We know that $\cos (90^\circ - \alpha ) = \sin \alpha $
This gives,
\[\cos 9\alpha = \cos (90^\circ - \alpha )\]
Comparing both sides we get,
$9\alpha = 90^\circ - \alpha $, since we have $9\alpha < 90^\circ $.
Adding $\alpha $ on both sides we get,
$9\alpha + \alpha = 90^\circ - \alpha + \alpha $
Simplifying we get,
$10\alpha = 90^\circ $
Dividing both sides by $10$ we get,
$\alpha = \dfrac{{90^\circ }}{{10}} = 9^\circ $
We need to find $\tan 5\alpha $.
We have, $\alpha = 9^\circ $
Multiplying both sides by $5$ we get,
$5\alpha = 5 \times 9^\circ = 45^\circ $
This gives,
$\tan 5\alpha = \tan 45^\circ $
We know that $\tan 45^\circ = 1$.
Substituting this, we have,
$\tan 5\alpha = 1$
$\therefore $ The answer is option C.

Note: We can do the problem in another way as well. Instead of converting the sine term to cosine term, we can convert cosine term to sine.
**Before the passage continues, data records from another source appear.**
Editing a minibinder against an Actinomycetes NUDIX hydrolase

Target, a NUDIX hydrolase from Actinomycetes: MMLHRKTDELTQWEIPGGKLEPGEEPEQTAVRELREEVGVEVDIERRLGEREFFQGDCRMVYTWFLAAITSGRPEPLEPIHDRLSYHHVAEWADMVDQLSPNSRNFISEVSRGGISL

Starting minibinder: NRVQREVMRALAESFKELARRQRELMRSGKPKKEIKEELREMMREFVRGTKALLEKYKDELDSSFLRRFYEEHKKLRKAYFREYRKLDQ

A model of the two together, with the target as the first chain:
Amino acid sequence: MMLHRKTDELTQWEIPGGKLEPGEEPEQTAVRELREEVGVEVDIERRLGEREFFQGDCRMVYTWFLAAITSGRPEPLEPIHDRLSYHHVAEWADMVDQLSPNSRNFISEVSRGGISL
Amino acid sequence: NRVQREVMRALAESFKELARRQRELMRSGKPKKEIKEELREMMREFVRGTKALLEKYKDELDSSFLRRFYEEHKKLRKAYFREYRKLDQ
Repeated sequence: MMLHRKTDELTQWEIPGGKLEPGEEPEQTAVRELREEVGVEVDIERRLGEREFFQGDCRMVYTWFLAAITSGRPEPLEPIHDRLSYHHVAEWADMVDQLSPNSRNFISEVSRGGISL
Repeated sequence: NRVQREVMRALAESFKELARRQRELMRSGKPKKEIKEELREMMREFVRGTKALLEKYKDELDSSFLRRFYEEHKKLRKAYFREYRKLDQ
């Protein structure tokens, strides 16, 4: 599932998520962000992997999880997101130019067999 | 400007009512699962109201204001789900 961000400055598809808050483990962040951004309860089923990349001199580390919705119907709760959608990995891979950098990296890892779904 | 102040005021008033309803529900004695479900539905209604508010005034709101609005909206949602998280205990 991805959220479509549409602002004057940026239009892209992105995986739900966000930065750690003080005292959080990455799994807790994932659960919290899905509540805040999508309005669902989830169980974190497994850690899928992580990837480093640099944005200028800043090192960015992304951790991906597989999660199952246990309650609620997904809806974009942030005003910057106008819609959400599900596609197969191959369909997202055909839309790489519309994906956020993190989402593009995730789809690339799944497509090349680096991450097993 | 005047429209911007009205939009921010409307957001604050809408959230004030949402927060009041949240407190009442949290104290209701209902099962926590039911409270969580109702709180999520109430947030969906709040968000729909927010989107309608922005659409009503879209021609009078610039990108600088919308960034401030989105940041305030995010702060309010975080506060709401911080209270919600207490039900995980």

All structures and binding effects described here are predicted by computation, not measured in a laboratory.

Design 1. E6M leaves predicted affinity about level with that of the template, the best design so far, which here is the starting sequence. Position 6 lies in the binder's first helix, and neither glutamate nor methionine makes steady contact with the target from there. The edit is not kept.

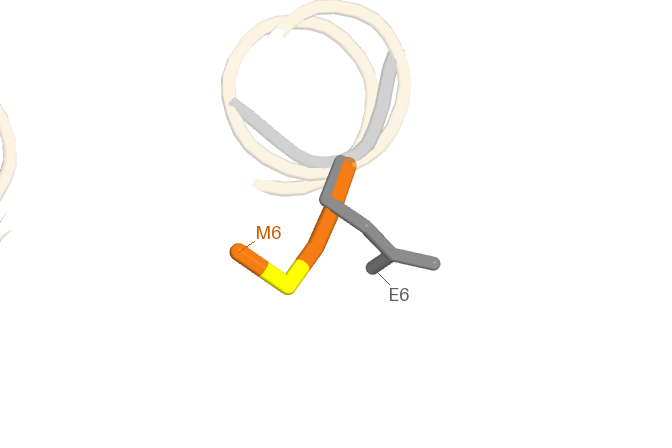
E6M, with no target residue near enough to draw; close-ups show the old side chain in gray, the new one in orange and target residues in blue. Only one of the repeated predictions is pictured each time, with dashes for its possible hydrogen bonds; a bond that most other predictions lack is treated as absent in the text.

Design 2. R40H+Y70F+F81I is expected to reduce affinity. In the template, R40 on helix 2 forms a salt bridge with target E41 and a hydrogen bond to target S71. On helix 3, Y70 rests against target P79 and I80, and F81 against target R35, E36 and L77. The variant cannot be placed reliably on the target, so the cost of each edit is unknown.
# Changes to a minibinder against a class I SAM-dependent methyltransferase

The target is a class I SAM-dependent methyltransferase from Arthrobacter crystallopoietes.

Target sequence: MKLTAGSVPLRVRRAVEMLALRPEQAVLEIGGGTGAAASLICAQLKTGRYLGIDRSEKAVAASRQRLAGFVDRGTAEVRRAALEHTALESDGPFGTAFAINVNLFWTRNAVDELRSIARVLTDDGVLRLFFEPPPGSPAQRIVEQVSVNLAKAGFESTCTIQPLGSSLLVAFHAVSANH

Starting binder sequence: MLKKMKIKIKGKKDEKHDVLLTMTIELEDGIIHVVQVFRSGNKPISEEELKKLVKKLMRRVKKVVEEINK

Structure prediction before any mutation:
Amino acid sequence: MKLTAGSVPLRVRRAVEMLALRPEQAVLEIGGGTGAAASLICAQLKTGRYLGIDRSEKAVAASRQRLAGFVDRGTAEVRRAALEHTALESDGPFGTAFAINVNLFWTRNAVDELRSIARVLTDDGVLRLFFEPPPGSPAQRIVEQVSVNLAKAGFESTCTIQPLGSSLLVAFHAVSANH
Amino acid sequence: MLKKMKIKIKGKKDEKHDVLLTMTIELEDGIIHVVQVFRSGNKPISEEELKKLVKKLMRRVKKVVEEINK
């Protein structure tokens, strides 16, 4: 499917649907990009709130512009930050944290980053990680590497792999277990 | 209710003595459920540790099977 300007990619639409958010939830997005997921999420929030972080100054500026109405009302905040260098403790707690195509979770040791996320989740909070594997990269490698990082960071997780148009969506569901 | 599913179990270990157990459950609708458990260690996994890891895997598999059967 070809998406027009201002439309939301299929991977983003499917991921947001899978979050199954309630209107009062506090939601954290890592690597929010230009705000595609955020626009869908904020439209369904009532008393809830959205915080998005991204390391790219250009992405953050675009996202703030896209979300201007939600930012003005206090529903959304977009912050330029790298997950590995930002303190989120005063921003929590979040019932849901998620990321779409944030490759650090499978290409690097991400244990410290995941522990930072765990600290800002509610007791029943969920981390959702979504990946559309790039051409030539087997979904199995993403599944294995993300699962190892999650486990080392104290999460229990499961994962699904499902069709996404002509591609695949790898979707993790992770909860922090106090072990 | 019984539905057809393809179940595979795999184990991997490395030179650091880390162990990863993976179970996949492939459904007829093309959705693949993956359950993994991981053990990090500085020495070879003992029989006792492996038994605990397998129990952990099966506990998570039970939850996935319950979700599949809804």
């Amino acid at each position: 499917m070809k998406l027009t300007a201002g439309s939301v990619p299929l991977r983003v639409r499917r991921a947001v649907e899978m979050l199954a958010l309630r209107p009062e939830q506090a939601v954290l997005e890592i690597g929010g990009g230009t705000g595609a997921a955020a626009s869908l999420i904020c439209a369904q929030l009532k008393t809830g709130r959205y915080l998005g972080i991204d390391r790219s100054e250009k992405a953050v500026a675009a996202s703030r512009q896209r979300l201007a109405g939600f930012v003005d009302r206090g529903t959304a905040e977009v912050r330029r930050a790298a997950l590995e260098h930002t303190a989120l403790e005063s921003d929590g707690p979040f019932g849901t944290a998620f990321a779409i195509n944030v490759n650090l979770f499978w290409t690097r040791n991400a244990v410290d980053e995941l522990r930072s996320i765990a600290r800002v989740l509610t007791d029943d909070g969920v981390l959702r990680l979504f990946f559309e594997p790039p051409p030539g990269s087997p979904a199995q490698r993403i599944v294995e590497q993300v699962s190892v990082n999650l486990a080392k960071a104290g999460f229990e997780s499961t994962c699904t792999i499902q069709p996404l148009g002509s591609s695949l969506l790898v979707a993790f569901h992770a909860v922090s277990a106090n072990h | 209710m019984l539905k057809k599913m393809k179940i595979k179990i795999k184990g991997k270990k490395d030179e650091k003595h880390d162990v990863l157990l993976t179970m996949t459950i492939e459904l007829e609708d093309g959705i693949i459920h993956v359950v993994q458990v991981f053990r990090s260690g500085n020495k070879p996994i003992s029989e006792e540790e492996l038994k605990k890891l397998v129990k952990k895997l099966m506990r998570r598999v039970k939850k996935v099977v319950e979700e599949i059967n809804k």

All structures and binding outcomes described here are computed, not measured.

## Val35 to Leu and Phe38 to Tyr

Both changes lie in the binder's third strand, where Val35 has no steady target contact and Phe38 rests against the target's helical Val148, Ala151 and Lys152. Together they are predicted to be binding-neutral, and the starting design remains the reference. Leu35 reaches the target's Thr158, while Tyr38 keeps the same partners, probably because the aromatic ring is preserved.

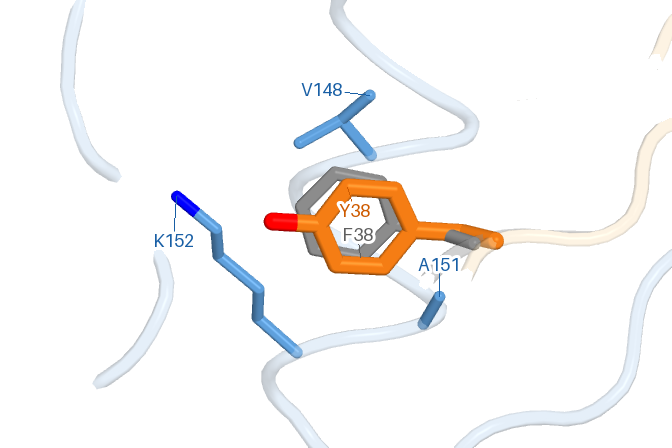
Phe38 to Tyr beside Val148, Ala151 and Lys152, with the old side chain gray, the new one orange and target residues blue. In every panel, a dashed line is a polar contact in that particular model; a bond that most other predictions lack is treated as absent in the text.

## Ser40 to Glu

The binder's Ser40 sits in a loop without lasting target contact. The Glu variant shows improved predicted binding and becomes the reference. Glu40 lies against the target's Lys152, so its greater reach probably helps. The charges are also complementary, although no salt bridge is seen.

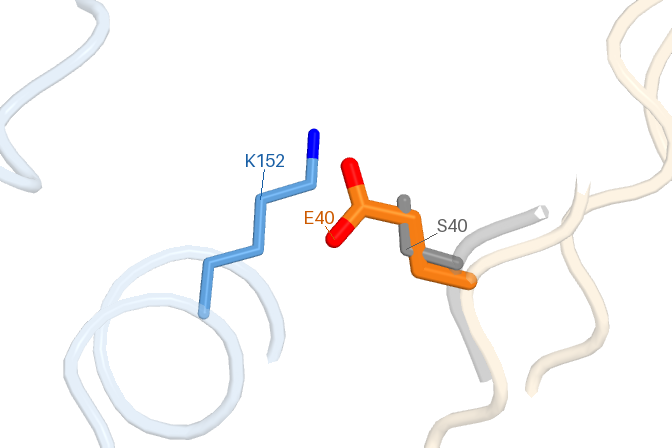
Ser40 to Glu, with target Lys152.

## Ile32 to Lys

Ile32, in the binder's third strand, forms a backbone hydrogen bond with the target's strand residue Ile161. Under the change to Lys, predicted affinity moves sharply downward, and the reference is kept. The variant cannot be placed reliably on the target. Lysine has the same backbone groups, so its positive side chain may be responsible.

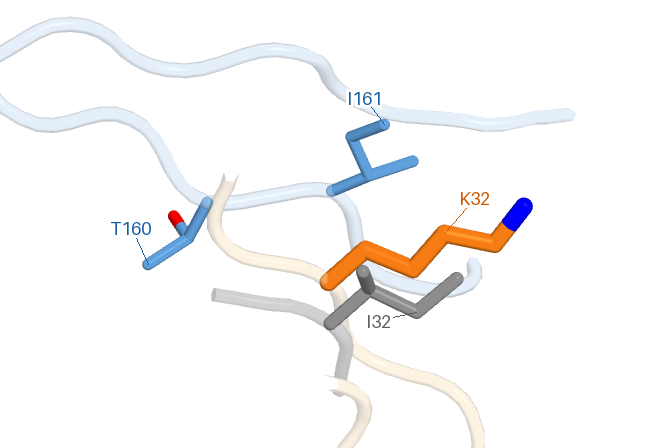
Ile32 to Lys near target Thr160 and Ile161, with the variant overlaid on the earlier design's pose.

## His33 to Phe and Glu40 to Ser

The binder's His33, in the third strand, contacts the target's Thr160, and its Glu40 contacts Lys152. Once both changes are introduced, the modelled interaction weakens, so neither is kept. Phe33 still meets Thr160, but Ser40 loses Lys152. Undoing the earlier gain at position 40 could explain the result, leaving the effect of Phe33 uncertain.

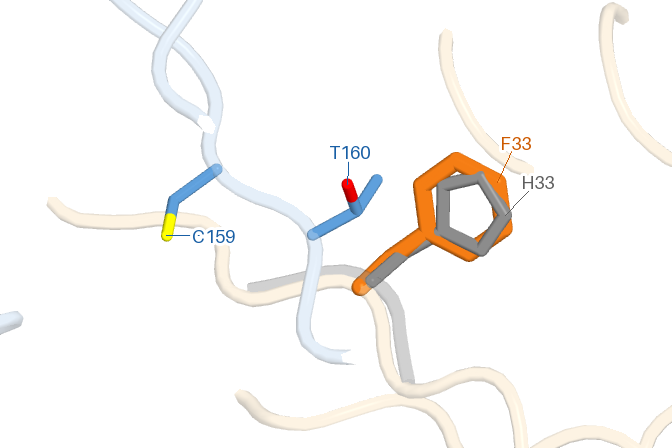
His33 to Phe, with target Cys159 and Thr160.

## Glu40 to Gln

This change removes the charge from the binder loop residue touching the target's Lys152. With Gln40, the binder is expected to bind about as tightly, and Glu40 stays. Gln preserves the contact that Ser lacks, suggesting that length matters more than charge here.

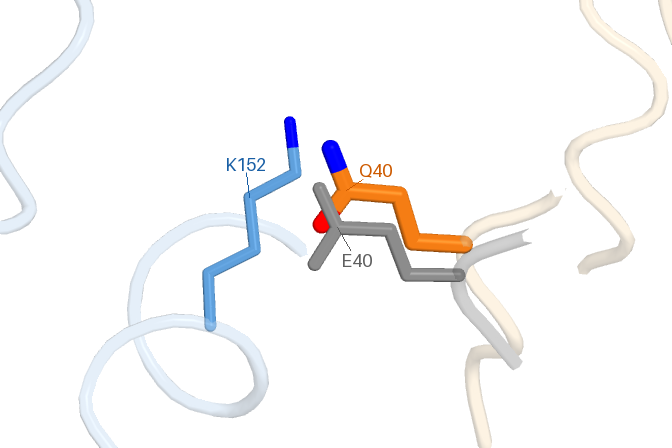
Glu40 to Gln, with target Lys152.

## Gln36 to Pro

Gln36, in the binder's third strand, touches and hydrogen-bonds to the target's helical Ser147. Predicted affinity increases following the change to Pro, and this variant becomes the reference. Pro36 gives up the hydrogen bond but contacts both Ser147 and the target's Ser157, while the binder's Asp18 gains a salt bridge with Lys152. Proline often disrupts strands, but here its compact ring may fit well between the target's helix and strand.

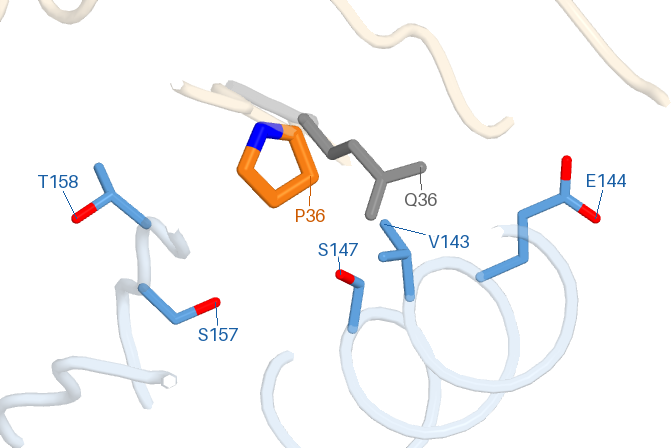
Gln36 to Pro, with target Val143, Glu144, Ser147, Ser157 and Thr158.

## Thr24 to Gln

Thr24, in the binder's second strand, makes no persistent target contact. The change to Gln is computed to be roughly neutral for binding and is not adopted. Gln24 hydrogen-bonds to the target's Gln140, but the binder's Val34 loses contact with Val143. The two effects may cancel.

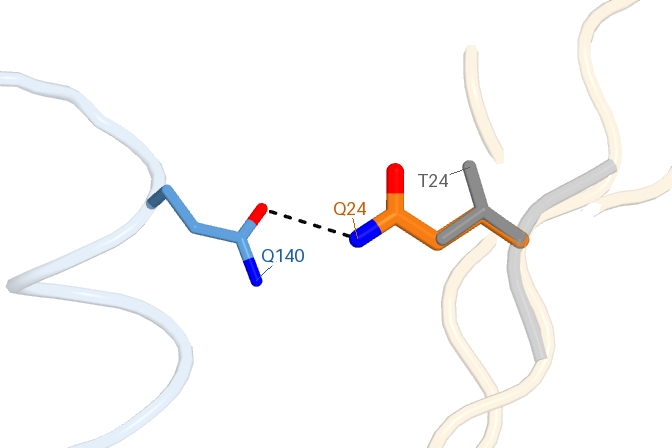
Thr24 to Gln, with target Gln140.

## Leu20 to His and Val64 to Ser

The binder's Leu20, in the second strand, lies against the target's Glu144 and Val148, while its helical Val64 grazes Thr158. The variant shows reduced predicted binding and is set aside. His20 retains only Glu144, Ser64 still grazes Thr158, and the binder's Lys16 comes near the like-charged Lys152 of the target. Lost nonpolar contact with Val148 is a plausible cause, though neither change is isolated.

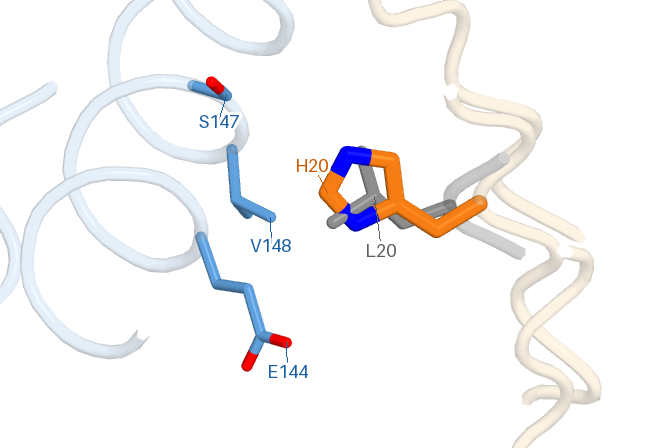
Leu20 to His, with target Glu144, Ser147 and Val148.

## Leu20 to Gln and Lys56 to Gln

For that, we have $\sin (90^\circ - x) = \cos x$
Letting $x = 9\alpha $ we get,
$\sin (90^\circ - 9\alpha ) = \cos 9\alpha $
Given that $\cos 9\alpha = \sin \alpha $.
Substituting for $\cos 9\alpha $ using above result, we have
$\sin (90^\circ - 9\alpha ) = \sin \alpha $
So comparing both sides we get,
$90^\circ - 9\alpha = \alpha $
Adding $9\alpha $ on both sides we get,
$90^\circ - 9\alpha + 9\alpha = \alpha + 9\alpha $
Simplifying we get,
$90^\circ = 10\alpha $
Dividing both sides by $10$ we have,
$\alpha = 9^\circ $
Then we can proceed as above to get the answer.
Sine and cosine are periodic functions with period $360^\circ $. So, the same value can be taken for different angles. But here we have the condition $9\alpha < 90^\circ $. So we can restrict this to get a single value. Otherwise this is not possible.